To jest książka Pana Jana, w książce Pana Jana jest płyta CD, na płycie CD w książce Pana Jana jest zdjęcie. Zdjęcie zrobiłem JA (choć pisać nie muszę, napiszę: na zdjęciu jest Pan Jan, nie sam). A, i na płycie CD w książce Pana Jana poza zdjęciem, oczywiście są nagrania Pana Jana.
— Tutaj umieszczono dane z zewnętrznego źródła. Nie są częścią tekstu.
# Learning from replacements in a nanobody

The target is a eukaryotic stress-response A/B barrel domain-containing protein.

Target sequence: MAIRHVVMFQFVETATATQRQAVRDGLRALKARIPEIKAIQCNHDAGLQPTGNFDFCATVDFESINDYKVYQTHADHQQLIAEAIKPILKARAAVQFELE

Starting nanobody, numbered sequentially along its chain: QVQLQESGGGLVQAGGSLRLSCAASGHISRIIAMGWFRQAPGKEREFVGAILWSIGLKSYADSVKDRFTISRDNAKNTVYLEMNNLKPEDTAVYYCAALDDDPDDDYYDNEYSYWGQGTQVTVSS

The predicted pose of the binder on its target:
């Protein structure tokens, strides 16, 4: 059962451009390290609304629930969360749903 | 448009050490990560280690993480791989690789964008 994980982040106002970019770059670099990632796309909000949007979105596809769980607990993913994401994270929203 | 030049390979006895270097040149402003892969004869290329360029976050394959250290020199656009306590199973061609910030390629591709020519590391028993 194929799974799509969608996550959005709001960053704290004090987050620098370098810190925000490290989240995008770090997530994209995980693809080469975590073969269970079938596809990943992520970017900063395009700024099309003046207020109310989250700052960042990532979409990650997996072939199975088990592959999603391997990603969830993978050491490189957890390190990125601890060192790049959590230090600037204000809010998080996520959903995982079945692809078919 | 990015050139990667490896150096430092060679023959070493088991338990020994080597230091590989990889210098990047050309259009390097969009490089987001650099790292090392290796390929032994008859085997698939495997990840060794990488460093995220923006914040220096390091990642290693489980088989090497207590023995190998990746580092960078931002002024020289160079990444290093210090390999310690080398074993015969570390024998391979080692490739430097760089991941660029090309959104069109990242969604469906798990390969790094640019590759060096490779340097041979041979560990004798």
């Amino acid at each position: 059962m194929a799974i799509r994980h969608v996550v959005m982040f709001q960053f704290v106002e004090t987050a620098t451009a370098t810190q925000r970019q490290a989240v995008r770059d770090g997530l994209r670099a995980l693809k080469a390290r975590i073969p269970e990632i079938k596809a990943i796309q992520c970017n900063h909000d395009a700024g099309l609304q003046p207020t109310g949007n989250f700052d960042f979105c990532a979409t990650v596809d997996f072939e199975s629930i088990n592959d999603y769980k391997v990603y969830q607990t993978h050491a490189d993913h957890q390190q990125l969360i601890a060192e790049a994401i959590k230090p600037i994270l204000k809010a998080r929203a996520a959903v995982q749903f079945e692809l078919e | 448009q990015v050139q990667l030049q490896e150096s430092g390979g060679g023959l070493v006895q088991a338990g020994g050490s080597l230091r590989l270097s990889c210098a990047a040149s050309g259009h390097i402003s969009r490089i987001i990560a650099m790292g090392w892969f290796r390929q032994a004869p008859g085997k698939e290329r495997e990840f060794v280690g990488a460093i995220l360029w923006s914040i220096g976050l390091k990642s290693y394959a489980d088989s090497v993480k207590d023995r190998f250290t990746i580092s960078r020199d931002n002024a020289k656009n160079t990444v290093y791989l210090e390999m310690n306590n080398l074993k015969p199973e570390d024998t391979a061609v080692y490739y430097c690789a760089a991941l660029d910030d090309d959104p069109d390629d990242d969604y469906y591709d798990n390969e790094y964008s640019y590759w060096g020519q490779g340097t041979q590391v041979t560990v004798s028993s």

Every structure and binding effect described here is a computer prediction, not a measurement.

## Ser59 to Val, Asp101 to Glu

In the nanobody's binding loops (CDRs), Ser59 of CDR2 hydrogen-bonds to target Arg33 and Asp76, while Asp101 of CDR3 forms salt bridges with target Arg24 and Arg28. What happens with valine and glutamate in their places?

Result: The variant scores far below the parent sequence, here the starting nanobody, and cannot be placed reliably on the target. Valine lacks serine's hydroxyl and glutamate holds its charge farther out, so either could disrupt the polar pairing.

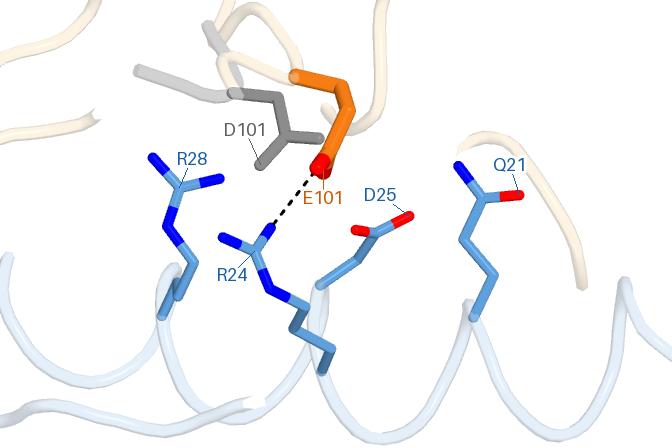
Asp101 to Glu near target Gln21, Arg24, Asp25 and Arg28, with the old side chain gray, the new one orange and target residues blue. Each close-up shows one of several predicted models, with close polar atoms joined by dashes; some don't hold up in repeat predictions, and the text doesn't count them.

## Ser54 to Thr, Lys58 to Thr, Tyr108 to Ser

To nowa, ósma z kolei książka autorstwa Jana Nowickiego. Tym razem tomik poezji pt. „Piosenki, czasem wiersze”, ze wstępem Marka Kondrata.
Oto fragmenty:
„Poeci widzą więcej i czują inaczej. Nie mają jednego wymiaru. Nawet nie muszą wyglądać, ani zachowywać się w sposób uduchowiony. Często milczą. Zamiast nektaru i płatków kwiatów jedzą mielone kotlety i piją wódkę. Wśród dzieci są dziećmi. Jeżdżą na rowerach pod ramą, w deszcz otwierają usta, by urosnąć. Pławią konie w rzece, przeganiają gołębie(…). Mają jakiś zawód, miewają w nim nawet jakieś wzloty, ale najbardziej cenią w nim chwile, gdy nie ma już interesantów. Mają zegarki, które nie odmierzają czasu, tylko coś, lub o czymś przypominają. Dlatego nie starzeją się, jak inni. Literaturę lubią rosyjską, bo ona ma duszę. Kochają miasteczko, które ich powiło. Widzą w nim coś, co dla innych jest niewidoczne, albo nawet tego w ogóle nie ma. Potrafią toczyć przez kawał życia ciężki kamień w to miejsce, by kiedyś pod nim odpocząć”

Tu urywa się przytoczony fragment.